Le juge rejette la tentative du représentant McIver d’abandonner l’affaire d’agression
Un juge a rejeté jeudi une requête visant à rejeter l’affaire pénale contre la représentante américaine LaMonica McIver, DN.J., accusée d’avoir agressé des agents fédéraux lors d’une visite dans un centre de détention pour immigrants du New Jersey plus tôt cette année.
Le juge de district américain Jamel Semper a écrit dans une décision de 41 pages que McIver n’avait pas réussi à démontrer que l’accusation était vindicative et que ses actions étaient « totalement déconnectées » de son rôle de surveillance en tant que membre du Congrès.
« La défenderesse n’a pas réussi à établir que son objectif principal en s’opposant physiquement à l’arrestation du maire était d’exercer une surveillance ou de recueillir des informations à des fins législatives. Aucun véritable objectif législatif n’a été avancé par la conduite présumée de la défenderesse », a écrit Semper.

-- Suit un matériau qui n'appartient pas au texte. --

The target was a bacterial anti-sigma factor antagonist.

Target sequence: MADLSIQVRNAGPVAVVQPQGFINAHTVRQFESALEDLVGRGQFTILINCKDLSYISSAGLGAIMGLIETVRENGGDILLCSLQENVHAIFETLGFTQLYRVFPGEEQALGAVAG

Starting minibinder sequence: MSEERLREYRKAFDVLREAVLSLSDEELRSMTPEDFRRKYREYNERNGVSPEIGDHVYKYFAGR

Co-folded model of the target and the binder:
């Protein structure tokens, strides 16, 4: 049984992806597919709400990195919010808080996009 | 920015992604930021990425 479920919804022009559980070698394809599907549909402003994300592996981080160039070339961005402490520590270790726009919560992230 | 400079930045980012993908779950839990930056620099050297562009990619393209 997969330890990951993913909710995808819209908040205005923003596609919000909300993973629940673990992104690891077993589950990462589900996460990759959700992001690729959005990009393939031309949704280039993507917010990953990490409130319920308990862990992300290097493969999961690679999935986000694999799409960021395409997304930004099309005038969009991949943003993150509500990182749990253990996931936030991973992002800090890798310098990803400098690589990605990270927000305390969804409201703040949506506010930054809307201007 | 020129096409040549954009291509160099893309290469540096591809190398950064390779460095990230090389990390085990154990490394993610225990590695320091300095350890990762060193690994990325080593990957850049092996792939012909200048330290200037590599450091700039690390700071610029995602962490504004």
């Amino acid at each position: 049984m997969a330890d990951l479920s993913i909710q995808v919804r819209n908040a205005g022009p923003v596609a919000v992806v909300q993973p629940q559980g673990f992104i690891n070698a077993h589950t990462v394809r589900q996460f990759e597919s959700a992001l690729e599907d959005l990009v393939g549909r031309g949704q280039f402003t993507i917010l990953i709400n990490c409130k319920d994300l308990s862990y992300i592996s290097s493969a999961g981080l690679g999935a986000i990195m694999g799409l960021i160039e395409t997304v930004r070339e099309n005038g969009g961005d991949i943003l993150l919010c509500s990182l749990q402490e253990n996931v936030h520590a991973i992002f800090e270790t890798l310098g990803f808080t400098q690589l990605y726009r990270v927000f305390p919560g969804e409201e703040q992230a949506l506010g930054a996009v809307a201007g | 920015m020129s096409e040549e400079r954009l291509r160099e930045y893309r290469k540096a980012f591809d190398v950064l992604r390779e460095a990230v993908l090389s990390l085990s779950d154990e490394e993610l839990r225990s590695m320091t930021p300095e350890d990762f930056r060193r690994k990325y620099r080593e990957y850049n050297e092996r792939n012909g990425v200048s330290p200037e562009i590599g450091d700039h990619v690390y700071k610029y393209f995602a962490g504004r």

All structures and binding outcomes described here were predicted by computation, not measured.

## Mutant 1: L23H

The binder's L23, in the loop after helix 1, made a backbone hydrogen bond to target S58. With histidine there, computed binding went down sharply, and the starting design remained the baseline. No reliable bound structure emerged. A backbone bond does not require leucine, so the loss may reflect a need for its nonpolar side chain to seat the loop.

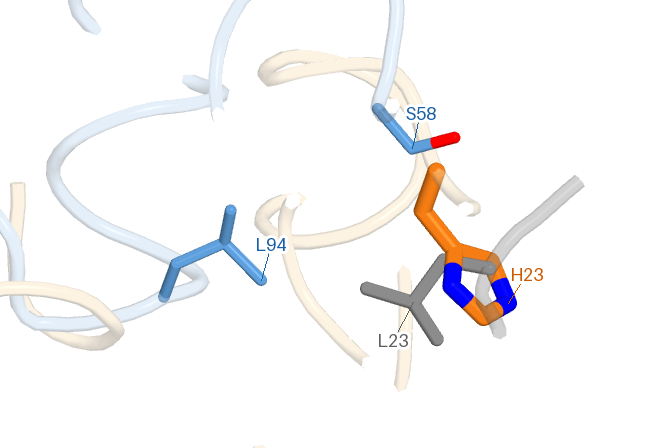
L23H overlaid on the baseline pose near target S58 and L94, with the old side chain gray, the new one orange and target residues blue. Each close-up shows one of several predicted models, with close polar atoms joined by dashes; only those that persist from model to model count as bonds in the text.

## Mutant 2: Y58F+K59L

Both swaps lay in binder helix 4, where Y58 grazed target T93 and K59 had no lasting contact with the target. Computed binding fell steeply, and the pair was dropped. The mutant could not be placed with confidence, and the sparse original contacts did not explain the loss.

Samper n’a pas pris de décision sur la motion de la députée visant à abandonner les accusations.
« Depuis le début, cette affaire visait à essayer de m’intimider, de m’empêcher d’exercer une surveillance et de m’empêcher de faire mon travail », a déclaré McIver dans un communiqué. « Cela ne fonctionnera pas. Je continuerai à me lever pour protéger les gens, et le rejet de mes requêtes par le tribunal n’y change rien.
« Je ne mène pas ce combat uniquement pour moi-même et je crains que cette décision ne fasse qu’enhardir l’administration », a-t-elle ajouté. « Cette affaire n’est pas terminée. Je m’engage à protéger ma communauté, notre peuple et notre pays. »

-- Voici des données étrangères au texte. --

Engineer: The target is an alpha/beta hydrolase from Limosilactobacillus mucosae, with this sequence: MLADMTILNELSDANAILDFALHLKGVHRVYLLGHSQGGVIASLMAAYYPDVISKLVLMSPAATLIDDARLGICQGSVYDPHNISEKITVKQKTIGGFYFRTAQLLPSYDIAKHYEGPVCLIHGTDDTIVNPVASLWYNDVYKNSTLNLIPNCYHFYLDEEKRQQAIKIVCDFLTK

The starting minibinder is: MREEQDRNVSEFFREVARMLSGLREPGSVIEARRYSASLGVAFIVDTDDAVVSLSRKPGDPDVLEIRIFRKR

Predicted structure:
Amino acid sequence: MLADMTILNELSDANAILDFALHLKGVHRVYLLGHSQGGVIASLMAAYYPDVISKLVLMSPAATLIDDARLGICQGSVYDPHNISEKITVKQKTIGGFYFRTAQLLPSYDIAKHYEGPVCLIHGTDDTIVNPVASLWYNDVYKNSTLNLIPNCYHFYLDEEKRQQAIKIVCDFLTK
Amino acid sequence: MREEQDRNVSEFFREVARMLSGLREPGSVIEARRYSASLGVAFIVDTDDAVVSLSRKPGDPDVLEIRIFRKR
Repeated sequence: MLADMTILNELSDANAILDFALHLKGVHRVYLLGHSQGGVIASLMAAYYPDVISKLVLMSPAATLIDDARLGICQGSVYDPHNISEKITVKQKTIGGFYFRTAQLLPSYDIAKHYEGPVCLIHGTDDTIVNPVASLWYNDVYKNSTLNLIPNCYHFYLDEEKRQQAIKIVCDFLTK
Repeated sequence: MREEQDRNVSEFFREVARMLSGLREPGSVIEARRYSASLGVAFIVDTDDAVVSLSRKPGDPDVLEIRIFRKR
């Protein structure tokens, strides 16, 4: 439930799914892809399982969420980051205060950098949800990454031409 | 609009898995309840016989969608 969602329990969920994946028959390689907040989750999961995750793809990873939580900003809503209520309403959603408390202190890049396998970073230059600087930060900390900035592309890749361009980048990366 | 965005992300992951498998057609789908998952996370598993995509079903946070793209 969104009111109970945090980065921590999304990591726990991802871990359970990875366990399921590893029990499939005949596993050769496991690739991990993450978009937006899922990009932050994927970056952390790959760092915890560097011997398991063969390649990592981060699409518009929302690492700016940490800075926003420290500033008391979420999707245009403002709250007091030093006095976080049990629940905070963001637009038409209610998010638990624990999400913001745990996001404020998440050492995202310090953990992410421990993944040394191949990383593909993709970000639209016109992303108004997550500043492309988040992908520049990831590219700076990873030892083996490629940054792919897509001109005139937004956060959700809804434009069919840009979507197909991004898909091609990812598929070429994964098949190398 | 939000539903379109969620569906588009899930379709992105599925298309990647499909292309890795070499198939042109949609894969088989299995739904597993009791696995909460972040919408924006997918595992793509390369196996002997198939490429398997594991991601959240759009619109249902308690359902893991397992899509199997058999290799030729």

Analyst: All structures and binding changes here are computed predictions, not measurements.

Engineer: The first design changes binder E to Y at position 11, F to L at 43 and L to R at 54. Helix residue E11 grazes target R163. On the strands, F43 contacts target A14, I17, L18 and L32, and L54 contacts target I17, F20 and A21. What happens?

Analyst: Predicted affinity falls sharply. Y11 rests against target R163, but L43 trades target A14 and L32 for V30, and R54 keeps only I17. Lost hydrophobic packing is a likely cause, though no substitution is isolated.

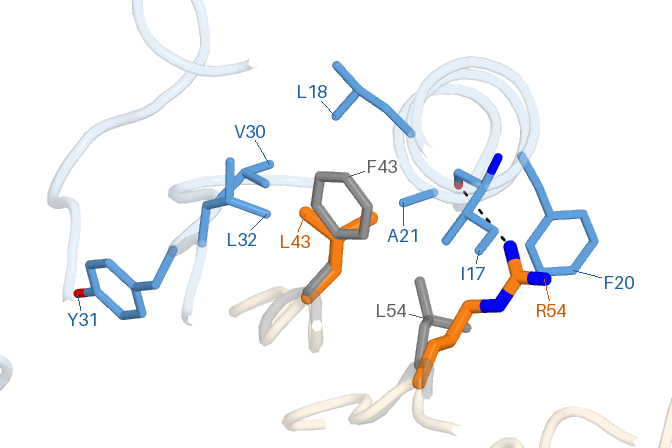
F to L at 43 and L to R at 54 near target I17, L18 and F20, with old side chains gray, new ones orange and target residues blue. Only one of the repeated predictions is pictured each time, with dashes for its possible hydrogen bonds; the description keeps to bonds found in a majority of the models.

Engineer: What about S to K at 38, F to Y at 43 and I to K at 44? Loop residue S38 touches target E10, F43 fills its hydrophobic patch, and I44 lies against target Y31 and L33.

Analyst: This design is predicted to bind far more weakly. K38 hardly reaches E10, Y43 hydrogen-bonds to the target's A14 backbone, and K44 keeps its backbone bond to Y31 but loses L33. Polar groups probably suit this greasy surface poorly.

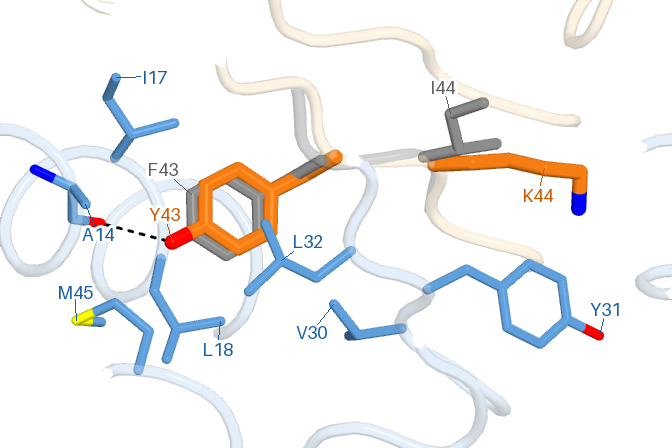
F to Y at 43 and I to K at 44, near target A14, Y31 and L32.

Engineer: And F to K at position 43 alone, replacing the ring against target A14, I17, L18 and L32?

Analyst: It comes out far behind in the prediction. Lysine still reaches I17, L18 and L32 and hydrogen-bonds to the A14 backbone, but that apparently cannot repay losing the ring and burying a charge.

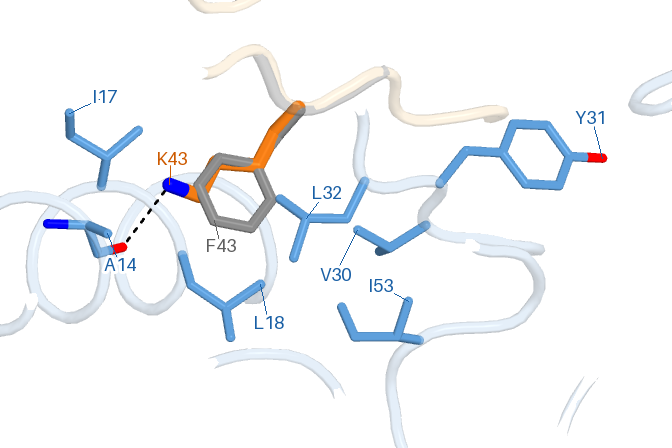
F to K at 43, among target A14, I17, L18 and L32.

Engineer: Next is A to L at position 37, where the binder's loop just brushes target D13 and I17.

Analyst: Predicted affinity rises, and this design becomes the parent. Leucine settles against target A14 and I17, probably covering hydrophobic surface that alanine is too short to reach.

McIver a plaidé non coupable des accusations portées contre elle – trois chefs d’accusation d’agression, de résistance, d’entrave et d’interférence avec des fonctionnaires fédéraux. Elle a plaidé non coupable.

Elle a soutenu que les poursuites judiciaires faisaient partie d’une campagne de représailles menée par l’administration Trump.

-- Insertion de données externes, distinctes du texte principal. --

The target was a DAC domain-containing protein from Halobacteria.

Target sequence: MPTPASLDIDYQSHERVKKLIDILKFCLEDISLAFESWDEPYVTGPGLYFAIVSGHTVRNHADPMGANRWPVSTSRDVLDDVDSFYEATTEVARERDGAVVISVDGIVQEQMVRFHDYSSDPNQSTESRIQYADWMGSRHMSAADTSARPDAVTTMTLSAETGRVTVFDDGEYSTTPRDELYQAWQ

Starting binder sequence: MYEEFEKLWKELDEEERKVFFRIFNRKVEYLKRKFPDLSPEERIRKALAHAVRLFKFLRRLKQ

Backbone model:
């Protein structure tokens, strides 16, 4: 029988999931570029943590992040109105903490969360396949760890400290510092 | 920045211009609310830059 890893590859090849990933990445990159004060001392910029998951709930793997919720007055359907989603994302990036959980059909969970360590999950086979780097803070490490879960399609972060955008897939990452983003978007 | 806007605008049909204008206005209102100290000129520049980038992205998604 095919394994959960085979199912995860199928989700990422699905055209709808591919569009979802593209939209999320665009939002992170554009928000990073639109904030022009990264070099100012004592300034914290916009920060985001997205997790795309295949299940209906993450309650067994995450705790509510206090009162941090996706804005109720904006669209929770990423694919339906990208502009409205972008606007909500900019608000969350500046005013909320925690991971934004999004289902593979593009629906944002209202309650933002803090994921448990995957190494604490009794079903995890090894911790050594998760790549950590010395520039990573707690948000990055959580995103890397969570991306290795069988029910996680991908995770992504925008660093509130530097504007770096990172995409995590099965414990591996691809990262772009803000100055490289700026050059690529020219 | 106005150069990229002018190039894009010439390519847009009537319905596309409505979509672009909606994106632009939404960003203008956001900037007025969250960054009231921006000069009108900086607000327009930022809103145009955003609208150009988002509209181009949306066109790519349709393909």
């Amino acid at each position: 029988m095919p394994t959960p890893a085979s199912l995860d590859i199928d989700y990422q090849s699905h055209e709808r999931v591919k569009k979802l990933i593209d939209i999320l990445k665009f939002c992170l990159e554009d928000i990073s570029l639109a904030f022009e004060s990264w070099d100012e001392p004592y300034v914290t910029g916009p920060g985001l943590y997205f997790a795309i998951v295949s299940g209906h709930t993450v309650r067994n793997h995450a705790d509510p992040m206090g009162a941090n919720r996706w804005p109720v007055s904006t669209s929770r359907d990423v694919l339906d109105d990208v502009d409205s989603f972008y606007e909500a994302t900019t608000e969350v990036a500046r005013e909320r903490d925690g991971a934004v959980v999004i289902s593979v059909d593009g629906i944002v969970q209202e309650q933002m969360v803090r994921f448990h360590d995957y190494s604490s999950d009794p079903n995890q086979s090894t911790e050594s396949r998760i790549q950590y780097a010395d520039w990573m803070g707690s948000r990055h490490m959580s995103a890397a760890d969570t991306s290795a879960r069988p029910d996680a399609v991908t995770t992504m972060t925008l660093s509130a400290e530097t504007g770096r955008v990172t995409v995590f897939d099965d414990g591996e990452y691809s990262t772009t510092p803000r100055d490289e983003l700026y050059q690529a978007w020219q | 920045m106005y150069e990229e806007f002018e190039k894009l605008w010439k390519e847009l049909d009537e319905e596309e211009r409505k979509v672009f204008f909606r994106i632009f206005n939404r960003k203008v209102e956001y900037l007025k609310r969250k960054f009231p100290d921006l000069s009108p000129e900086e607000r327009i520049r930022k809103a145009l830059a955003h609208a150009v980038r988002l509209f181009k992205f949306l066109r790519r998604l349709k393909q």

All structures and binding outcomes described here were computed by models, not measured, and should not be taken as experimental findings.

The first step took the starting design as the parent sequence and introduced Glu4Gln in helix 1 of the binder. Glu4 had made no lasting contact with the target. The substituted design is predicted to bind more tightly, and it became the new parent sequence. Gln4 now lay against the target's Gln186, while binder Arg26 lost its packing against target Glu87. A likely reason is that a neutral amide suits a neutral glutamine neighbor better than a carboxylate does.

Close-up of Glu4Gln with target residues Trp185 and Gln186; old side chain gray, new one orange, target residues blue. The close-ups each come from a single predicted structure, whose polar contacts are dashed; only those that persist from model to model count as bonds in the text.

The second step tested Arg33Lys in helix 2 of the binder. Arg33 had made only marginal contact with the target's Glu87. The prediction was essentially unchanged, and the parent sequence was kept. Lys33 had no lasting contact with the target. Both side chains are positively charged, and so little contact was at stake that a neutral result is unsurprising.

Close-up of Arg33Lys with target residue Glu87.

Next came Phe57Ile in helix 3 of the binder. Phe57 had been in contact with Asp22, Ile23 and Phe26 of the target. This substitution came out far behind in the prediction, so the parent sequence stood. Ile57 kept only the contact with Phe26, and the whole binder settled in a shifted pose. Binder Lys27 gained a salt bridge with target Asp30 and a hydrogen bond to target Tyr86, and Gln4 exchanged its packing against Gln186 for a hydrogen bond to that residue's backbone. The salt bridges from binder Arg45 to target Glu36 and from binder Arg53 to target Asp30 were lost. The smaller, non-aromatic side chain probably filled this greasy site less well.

« Il est clair que cette administration traite les actions de la députée McIver différemment de celles de ceux qui sont de son côté », a déclaré l’avocat de McIver, Paul Fishman, dans un communiqué.
McIver faisait partie de plusieurs élus, dont le maire de Newark, Ras Baraka, qui ont tenté de visiter le centre de détention de Delaney Hall, un établissement de 1 000 lits, à Newark le 9 mai.
Baraka a été arrêté par des agents fédéraux alors qu’il tentait d’y accéder. McIver faisait partie de plusieurs personnes qui se bousculaient dans la foule autour de Baraka au moment où cela s’est produit.
Les procureurs affirment que McIver a « frappé » son avant-bras sur un agent et a placé ses bras autour du maire pour tenter d’empêcher son arrestation.